Chivu mengakui Inter sempat berada di ambang runtuh. Namun, tim tetap menjalankan rencana permainan. “Kami bisa saja kolaps, tetapi tim terus melakukan hal-hal mereka. Satu-satunya penyesalan adalah kami tidak membuat skor 4-2 lebih cepat, baru terjadi di akhir,” tutur Chivu.
Dia memberi pujian penuh kepada para pemain. “Salut untuk para pemain, mereka memberikan segalanya demi membuat musim ini kompetitif dan menunjukkan kami bekerja untuk mencapai target,” kata dia.
Inter unggul 3-2 tepat sebelum jeda melalui gol Pio Esposito.
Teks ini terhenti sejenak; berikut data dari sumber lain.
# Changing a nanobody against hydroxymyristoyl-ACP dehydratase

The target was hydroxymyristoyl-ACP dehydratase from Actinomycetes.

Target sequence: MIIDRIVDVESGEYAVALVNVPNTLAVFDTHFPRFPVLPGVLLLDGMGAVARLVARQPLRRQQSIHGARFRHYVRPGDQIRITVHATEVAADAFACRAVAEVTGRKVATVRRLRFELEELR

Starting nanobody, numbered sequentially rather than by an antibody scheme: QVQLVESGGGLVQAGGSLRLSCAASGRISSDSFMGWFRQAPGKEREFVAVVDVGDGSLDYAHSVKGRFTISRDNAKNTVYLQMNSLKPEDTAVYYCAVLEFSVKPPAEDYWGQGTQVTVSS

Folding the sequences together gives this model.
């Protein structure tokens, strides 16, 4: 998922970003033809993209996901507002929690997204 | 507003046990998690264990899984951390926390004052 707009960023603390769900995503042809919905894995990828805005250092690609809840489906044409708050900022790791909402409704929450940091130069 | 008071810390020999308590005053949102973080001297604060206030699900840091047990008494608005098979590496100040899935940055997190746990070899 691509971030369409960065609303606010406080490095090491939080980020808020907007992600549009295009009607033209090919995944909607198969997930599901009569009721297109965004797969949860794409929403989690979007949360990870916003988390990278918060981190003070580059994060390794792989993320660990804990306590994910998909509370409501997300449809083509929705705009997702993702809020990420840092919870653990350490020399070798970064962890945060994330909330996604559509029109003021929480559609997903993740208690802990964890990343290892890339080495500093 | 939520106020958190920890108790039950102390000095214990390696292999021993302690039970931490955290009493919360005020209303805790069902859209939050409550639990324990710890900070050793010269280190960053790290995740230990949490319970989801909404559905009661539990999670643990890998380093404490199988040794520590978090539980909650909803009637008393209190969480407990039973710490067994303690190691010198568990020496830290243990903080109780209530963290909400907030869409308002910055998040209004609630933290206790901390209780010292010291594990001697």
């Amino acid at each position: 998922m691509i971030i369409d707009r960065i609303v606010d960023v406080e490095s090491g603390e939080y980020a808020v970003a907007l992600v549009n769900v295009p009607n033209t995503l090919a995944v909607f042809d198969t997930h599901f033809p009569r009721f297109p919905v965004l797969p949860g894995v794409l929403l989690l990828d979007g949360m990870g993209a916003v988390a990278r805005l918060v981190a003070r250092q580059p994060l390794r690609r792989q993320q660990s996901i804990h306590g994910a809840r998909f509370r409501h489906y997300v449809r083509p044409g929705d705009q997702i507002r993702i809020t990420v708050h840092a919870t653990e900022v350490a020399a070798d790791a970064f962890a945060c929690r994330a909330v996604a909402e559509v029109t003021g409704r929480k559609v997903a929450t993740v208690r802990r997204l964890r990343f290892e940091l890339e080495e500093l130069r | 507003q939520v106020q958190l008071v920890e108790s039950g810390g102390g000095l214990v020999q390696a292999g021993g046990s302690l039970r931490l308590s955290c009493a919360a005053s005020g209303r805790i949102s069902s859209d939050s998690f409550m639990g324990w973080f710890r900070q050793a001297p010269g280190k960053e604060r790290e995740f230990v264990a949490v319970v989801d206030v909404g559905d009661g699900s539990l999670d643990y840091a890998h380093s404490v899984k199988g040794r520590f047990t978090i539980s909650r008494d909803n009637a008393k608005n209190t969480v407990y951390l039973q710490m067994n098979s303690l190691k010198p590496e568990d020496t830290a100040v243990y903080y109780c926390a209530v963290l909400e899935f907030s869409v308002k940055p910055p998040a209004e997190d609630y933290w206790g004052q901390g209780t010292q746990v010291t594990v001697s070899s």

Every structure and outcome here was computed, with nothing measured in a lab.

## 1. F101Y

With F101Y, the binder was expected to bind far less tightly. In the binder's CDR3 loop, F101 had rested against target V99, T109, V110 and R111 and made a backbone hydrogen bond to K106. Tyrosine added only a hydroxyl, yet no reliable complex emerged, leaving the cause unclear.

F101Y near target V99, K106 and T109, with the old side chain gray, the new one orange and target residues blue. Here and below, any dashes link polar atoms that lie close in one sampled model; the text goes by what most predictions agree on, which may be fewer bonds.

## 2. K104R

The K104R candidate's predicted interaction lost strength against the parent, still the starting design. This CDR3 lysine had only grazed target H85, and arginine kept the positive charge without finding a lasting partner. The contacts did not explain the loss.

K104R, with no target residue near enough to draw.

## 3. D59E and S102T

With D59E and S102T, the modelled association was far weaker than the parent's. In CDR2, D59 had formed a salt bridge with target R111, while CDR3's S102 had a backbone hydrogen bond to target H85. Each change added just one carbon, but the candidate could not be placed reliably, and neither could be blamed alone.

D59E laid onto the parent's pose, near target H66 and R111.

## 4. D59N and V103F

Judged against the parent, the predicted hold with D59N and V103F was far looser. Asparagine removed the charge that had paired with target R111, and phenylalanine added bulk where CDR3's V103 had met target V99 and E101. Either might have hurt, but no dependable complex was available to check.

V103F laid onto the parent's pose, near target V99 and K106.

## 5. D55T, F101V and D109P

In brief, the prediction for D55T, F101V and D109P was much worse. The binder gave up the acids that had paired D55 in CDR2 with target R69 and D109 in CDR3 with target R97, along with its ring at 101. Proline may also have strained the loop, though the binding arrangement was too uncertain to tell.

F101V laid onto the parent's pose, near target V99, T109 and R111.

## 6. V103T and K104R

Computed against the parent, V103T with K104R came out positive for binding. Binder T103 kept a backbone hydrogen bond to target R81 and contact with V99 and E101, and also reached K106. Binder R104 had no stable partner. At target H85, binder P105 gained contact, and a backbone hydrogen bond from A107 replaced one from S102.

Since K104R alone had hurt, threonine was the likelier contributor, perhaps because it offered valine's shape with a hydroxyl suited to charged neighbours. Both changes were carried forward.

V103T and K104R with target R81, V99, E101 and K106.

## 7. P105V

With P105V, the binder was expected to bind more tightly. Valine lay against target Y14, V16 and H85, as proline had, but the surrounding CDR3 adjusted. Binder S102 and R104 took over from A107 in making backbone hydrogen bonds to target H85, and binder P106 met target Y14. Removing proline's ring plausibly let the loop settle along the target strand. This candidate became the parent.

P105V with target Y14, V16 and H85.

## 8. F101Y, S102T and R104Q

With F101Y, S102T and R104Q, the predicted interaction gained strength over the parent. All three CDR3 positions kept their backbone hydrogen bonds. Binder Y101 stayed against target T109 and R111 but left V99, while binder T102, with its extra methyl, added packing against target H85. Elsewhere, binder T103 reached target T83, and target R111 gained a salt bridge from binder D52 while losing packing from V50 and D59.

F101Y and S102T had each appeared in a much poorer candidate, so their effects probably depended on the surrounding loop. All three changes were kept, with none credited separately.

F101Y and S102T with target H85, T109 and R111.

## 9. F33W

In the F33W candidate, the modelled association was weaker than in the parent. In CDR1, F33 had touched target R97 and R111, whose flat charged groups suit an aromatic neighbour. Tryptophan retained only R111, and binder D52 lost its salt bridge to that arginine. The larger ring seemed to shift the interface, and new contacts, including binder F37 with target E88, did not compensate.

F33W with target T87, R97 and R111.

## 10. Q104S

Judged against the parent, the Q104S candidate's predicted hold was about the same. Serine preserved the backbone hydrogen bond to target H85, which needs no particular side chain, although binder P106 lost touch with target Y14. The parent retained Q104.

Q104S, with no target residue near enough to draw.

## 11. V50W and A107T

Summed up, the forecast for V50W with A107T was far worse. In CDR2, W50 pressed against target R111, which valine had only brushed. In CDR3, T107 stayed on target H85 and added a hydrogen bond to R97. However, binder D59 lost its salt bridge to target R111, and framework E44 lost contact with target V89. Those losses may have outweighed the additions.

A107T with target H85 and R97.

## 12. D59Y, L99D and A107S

Itu menjadi gol ketiga sang penyerang muda di Serie A musim ini.
“Dia sangat ingin membuktikan diri dan berani mengambil tanggung jawab, seperti semua dari 25 pemain kami,” ujar Chivu.
Chivu kembali menegaskan perannya sebagai penanggung jawab utama. “Jika sesuatu tidak berjalan baik, itu selalu kesalahan saya karena kadang saya mendorong terlalu keras. Saya senang mereka percaya pada pekerjaan kami,” ucap dia.